HAMPIR dua hari perjalanan aku lalui. Akhirnya sampailah aku di penghujung sebuah penantian itu. Disekitarku, orang-orang masih ramai dan sibuk bercengkrama. Ada yang saling berpelukan. Tak sedikit juga yang saling meneteskan air mata kerinduannya. Dan aku, masih mematut memandangi secarik kertas bertuliskan alamatmu yang tak tahu pasti dimana tempatnya. Hanya satu yang kupunya, segudang rasa optimis untuk bisa bertemu denganmu. Tak peduli dengan rasa lelah yang menjalari sekujur tubuhku.

Lingkar waktu telah membawaku pada sebuah perjalanan yang panjang ini. Terperangkap pada sebuah pengharapan. Tak terasa, akupun segera tersadar jika kini. Sebuah alamat itu telah membawaku ke tempat ini.

Senja mulai luruh saat aku tiba di muka rumah sederhana yang terlihat begitu menyejukkan. Langkahku terhenti. Detak jantungku memburu.
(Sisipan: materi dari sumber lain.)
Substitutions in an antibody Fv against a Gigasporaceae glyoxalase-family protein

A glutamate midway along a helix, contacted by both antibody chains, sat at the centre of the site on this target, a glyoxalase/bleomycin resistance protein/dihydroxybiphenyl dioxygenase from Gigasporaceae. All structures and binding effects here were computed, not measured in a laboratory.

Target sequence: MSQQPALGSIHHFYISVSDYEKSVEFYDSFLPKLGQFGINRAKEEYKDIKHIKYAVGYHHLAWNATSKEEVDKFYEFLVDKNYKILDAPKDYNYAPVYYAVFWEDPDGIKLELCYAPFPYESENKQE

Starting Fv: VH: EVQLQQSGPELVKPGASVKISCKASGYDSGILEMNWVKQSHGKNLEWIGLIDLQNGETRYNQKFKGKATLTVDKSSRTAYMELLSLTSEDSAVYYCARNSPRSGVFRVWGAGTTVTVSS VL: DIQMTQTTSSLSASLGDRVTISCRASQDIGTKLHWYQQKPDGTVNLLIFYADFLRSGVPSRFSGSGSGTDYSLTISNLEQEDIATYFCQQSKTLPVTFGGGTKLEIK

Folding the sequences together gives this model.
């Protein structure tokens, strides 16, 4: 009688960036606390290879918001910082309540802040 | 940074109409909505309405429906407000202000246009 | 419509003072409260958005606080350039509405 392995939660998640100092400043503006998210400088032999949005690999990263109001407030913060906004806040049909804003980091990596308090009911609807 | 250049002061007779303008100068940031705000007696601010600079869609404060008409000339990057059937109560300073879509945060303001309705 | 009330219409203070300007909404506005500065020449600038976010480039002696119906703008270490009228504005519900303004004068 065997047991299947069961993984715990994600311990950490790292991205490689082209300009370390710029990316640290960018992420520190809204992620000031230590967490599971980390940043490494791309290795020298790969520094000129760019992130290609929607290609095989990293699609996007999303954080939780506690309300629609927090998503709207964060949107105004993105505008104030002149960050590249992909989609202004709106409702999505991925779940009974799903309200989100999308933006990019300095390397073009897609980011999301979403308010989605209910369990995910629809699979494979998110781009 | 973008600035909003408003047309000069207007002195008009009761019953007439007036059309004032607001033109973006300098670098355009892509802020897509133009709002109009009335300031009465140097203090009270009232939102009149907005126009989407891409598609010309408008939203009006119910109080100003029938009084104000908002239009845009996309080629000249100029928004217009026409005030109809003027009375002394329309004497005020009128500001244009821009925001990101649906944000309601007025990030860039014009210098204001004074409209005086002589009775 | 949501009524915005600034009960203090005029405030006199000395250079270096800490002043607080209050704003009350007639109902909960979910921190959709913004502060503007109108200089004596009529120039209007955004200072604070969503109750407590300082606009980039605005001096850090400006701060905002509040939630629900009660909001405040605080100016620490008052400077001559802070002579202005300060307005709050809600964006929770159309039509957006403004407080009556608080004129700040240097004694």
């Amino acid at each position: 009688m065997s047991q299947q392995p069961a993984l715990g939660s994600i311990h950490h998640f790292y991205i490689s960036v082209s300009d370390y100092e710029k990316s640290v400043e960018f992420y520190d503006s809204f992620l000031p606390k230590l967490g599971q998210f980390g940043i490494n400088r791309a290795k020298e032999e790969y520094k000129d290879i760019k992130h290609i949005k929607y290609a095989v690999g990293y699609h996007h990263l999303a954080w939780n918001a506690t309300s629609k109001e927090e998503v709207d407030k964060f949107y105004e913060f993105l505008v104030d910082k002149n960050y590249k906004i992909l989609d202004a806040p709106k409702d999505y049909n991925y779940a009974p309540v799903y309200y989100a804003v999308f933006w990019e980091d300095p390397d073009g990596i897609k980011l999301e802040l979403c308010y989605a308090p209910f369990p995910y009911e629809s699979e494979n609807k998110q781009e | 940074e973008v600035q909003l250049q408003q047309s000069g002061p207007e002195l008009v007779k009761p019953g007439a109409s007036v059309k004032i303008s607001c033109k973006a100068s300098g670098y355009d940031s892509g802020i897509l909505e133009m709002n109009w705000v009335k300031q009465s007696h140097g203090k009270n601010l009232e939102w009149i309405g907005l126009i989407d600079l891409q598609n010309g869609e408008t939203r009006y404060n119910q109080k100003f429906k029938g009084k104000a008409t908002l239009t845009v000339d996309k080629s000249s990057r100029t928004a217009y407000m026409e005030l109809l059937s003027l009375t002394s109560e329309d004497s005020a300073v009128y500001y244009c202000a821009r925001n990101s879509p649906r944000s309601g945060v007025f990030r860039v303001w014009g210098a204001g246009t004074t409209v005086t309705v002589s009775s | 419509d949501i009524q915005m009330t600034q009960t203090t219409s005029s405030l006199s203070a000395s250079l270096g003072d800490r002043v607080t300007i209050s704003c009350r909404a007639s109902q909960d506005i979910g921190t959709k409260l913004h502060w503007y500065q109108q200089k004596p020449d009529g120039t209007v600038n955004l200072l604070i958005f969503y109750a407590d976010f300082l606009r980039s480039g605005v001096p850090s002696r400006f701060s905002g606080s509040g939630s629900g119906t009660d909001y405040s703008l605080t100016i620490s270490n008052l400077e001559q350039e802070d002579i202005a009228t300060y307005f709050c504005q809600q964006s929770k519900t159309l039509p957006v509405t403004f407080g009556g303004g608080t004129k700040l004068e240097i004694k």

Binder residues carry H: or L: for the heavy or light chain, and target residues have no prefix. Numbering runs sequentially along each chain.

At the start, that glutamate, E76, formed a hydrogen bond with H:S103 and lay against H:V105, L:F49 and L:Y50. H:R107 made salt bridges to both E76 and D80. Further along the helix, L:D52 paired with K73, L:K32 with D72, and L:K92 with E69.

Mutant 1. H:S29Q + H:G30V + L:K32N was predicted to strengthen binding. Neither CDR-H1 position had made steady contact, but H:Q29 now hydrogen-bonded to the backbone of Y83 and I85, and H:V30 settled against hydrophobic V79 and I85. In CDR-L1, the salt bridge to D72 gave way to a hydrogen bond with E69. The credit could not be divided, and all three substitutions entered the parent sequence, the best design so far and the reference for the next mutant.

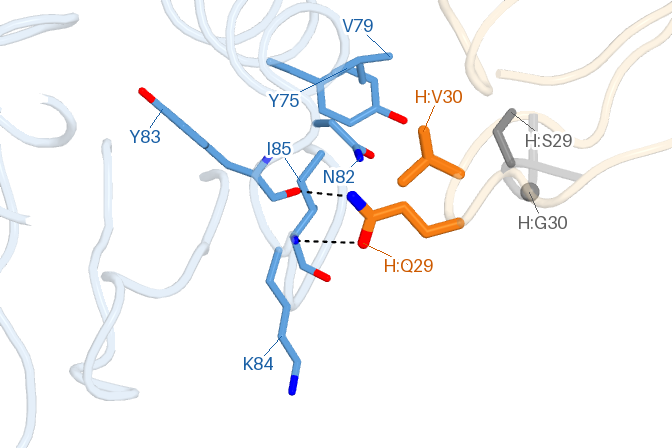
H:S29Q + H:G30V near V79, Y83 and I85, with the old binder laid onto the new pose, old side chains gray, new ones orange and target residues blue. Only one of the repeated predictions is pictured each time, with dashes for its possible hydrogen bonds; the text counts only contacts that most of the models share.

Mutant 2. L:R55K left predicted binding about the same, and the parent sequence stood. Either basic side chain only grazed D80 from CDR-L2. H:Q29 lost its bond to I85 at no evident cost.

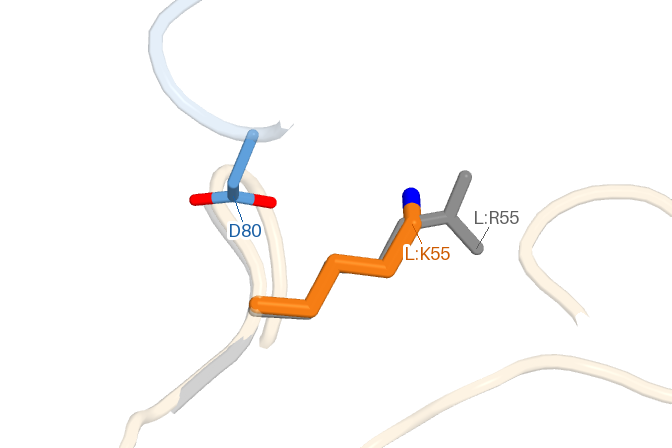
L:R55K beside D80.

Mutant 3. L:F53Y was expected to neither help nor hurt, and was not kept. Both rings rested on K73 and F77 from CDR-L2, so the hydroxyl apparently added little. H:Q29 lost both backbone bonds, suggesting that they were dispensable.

Sekilas terdengar suara tawa dari dalam rumah. Dan, aku tak bisa menyangkal jika di antara suara tawa itu, terdapat suara yang begitu sangat akrab bagiku. Suara tawa yang dulu sempat mengisi hari-hariku. Suara tawa yang hampir setahun belakangan ini menghiasi rasa rinduku. Ada satu perasaan yang menjalari nadiku kala kudengar suara tawa itu. Tak kuduga, jika perjalanan panjang dan tapak-tapak harapan itu kini mulai tersibak.


AKU kemudian menata perasaan. Mencoba menyusun keberanian untuk melangkah lebih dekat lagi ke arah pintu rumah itu. Menarik nafas panjang, dan menghembuskannya perlahan. Sebisa mungkin kuatur degup jantungku. Dan, ketika tanganku perlahan mengetuk pintu rumah itu. Tak lama kudapati pintupun terbuka. Di depanku, kudapati perempuan berkulit bersih, dengan tatapan mata yang masih memperlihatkan khasnya, dengan balutan kerudung, nampak terlihat begitu beda, begitu anggun. Terlihat dari sorot matanya, rasa heran bercampur kaget, ternganga, dan sekilas kulihat mata sayunya berkaca-kaca. Tangannya mengepal, mengarah untuk menutup lingkar mulutnya.
Dan kini, tangisku pun pecah di teras rumahmu, berbaur dengan tangismu.